* RECORDED INFORMATION *
↓↓↓
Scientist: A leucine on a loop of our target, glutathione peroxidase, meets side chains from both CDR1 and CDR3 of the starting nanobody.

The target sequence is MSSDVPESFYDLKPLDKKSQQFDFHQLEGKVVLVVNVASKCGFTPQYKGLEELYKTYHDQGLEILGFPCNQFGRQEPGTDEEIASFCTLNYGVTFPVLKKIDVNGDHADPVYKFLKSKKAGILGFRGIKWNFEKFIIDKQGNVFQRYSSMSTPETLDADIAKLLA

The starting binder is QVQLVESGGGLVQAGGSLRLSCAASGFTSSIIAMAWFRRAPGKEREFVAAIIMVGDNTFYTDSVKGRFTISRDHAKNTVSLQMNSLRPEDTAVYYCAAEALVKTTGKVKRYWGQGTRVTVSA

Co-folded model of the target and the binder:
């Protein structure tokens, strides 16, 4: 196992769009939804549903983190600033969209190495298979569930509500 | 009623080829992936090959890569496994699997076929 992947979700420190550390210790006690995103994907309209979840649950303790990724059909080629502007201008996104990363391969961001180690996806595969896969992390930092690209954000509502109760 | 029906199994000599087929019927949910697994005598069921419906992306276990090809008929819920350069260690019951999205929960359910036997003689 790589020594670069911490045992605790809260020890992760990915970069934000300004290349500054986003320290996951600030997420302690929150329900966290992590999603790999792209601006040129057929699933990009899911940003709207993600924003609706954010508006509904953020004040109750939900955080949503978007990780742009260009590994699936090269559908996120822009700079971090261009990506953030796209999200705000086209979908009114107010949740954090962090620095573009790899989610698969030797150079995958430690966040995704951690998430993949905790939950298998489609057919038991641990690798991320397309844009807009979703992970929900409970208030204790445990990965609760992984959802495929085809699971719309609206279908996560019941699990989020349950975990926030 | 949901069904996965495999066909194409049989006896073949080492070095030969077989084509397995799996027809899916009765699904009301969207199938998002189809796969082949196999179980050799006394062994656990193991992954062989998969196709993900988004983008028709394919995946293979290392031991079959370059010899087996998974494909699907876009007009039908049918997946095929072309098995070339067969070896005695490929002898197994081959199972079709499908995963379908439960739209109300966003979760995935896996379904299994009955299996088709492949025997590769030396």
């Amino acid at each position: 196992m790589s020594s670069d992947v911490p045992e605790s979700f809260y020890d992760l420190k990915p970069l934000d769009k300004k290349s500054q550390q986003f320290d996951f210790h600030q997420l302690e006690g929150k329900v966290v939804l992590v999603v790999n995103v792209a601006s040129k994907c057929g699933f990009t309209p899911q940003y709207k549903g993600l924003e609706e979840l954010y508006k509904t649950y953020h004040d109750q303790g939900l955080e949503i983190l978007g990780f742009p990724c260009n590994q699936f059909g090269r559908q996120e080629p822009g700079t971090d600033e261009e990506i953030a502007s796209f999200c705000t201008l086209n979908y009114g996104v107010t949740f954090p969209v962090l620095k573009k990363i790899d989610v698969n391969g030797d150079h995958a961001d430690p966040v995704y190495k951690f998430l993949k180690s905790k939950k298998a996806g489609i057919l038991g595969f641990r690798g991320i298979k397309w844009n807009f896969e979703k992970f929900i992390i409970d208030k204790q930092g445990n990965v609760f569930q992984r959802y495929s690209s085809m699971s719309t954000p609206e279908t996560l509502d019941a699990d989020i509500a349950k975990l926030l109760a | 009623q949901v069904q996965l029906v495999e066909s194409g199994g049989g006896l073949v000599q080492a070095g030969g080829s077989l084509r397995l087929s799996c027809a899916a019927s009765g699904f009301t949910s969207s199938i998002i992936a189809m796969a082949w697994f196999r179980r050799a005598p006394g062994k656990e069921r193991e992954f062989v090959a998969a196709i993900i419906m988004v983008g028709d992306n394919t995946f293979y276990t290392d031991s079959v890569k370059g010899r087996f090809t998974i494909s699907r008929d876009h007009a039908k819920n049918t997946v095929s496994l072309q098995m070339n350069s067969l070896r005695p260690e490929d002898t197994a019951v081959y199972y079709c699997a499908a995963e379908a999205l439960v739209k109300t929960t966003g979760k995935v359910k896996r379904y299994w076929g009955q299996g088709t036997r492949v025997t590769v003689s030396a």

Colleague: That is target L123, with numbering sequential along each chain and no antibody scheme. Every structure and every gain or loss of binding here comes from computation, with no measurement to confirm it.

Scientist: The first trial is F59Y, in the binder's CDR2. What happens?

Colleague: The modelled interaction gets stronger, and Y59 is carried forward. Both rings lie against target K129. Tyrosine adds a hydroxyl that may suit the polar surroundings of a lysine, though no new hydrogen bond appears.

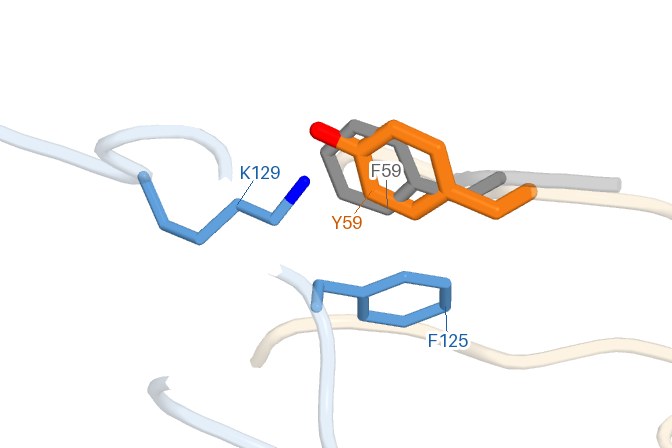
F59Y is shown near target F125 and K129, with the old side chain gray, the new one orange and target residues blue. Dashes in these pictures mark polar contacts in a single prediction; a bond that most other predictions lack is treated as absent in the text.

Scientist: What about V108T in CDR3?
↑↑↑
* REQUIRED WORK *
Given the data above, transcribe exactly the lines from the one containing "The target sequence" down to the one containing "Co-folded model of", and no others.

* SOLUTION FOR THIS PROBLEM *
The target sequence is MSSDVPESFYDLKPLDKKSQQFDFHQLEGKVVLVVNVASKCGFTPQYKGLEELYKTYHDQGLEILGFPCNQFGRQEPGTDEEIASFCTLNYGVTFPVLKKIDVNGDHADPVYKFLKSKKAGILGFRGIKWNFEKFIIDKQGNVFQRYSSMSTPETLDADIAKLLA

The starting binder is QVQLVESGGGLVQAGGSLRLSCAASGFTSSIIAMAWFRRAPGKEREFVAAIIMVGDNTFYTDSVKGRFTISRDHAKNTVSLQMNSLRPEDTAVYYCAAEALVKTTGKVKRYWGQGTRVTVSA

Co-folded model of the target and the binder:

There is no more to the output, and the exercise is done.